Comme à son habitude, Daniel Arasse reste très attentif aux « écarts », sortes d’anomalies qui révèlent, au moment où l’artiste transgresse les normes et les règles (d’un modèle iconographique défini par exemple), sa subjectivité et sa singularité dans le paysage artistique. La Fornarina tient un rôle particulier dans les études raphaëlesques d’Arasse. En 1983, l’historien de l’art étudie la fortune critique de ce tableau figurant une jeune femme à mi-corps ne correspondant ni au genre du portrait , ni à celui de la Vénus. Cette brune à la poitrine dénudée sera tantôt considérée comme laide, tantôt séduisante par ceux qui l’ont décrite à travers les siècles. C’est que, porteuse de petites imperfections, elle s’écarte de la beauté idéale dont Raphaël fut un des maîtres reconnus. Daniel Arasse identifie un projet de séduction, d’érotisation dans la démarche de Raphaël lorsque ce dernier peint cette « Vénus avec effet de réel ». Au point que la légende va finir par reconnaître (à tort) dans ce tableau le portrait de la petite boulangère (fornarina) pour laquelle le peintre serait mort d’amour. Raphaël se serait livré à un travail de souillure par rapport à son type idéal, qui ferait de La Fornarina une femme moins « belle » que ses sœurs en peinture, mais plus désirable.

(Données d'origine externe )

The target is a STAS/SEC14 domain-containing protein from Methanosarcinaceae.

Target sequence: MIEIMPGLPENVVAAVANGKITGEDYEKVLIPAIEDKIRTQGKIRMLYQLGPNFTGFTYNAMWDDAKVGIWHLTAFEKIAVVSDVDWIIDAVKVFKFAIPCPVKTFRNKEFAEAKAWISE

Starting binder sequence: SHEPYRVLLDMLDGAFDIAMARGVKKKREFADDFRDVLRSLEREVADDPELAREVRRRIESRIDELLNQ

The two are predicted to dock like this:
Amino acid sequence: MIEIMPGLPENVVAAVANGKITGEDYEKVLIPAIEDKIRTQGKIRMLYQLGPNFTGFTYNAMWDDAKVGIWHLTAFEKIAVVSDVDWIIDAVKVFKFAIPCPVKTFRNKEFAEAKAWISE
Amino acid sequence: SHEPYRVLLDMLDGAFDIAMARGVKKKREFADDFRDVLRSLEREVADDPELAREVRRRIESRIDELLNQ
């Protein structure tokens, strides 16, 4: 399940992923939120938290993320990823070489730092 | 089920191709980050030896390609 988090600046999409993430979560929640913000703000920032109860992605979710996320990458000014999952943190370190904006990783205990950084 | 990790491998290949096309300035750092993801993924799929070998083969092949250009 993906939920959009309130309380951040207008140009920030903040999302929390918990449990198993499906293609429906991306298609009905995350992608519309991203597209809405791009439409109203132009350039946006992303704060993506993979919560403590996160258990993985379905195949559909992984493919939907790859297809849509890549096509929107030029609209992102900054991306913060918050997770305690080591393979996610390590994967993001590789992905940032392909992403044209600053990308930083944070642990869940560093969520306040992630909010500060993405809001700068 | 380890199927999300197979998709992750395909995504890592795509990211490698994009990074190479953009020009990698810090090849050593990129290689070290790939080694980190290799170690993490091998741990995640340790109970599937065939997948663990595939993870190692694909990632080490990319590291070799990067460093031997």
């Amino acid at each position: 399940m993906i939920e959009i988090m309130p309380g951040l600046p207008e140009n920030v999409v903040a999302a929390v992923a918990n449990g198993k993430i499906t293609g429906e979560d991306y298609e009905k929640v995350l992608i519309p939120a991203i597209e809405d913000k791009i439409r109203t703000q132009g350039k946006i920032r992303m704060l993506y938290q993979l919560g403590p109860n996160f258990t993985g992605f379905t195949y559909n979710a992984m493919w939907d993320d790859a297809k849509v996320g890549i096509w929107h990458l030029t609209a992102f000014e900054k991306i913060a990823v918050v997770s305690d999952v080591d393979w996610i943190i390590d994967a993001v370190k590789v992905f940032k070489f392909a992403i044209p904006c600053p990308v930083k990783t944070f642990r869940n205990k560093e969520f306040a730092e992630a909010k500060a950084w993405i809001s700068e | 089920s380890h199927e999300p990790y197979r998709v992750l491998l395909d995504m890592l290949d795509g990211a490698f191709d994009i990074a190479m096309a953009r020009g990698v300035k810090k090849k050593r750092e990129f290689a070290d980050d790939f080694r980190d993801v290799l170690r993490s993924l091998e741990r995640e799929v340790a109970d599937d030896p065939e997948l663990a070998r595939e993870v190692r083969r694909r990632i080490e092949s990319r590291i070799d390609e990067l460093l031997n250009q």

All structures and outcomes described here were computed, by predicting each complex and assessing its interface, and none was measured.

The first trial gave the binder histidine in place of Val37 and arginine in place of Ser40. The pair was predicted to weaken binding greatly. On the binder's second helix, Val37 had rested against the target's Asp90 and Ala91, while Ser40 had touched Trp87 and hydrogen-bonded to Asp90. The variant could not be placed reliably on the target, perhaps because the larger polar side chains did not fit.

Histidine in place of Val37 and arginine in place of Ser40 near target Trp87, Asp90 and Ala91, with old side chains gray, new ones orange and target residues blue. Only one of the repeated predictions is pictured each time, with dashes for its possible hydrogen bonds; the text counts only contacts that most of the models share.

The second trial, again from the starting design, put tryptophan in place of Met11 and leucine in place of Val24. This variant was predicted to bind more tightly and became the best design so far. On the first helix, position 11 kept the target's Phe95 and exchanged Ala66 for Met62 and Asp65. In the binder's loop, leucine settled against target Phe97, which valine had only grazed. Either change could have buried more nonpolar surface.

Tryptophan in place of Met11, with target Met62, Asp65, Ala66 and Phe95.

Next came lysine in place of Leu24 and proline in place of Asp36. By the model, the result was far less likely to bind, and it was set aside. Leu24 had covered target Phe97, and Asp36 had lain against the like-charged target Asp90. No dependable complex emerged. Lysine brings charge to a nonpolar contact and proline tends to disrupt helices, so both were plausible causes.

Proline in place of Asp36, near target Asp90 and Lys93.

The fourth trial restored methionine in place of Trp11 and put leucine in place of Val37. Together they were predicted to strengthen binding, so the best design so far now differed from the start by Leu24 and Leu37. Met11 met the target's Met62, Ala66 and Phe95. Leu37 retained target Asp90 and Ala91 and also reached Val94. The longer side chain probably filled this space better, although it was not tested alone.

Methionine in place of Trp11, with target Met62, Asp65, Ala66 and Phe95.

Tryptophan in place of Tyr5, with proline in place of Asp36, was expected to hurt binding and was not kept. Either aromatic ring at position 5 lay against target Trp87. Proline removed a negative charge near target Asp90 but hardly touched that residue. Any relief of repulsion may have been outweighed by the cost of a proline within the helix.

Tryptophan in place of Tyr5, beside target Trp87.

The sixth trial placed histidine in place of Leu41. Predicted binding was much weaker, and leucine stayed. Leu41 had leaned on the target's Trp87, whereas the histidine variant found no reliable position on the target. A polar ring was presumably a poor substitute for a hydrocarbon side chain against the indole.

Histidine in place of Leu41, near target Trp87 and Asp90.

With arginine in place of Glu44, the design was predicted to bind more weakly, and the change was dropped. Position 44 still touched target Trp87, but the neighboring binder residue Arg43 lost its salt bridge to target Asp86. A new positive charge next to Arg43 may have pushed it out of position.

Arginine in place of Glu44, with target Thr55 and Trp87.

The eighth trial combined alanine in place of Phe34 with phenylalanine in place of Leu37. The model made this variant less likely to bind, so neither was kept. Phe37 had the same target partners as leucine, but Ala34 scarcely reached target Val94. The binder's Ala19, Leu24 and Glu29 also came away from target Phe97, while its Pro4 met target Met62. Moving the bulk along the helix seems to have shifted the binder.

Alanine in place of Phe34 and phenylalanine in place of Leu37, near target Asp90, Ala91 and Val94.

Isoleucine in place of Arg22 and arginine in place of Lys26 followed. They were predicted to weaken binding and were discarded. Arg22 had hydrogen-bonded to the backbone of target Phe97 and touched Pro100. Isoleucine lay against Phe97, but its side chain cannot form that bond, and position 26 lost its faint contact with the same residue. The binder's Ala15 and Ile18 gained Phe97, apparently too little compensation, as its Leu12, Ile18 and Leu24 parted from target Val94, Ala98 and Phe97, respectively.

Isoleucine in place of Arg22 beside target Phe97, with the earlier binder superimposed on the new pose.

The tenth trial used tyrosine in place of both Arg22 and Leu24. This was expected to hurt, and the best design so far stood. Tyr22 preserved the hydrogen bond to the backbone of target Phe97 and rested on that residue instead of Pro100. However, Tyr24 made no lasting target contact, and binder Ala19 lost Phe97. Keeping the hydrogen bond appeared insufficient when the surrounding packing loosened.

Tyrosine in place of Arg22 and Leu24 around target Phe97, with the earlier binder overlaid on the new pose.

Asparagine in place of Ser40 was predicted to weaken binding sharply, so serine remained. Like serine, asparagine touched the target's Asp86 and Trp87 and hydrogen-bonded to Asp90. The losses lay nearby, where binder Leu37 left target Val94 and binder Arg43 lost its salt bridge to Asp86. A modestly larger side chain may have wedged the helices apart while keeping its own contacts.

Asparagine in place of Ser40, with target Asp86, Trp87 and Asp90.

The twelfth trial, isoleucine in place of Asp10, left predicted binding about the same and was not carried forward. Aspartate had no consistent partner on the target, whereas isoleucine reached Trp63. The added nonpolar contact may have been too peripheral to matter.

En 2001, l’historien cite Georges Bataille qui, dans les pages de L’Érotisme associe « désir sexuel et enlaidissement (relatif) de la beauté désirée ». En insérant des déformations exprimant l’attraction physique qu’il éprouve pour la jeune femme, Raphaël renoncerait délibérément à sa caractéristique majeure : la grâce (grazia), sorte de perfection esthétique et morale sur laquelle Daniel Arasse a disserté en 1984. L’ouvrage permet ainsi de continuer à mesurer l’évolution de la pensée du grand historien de l’art à travers le temps.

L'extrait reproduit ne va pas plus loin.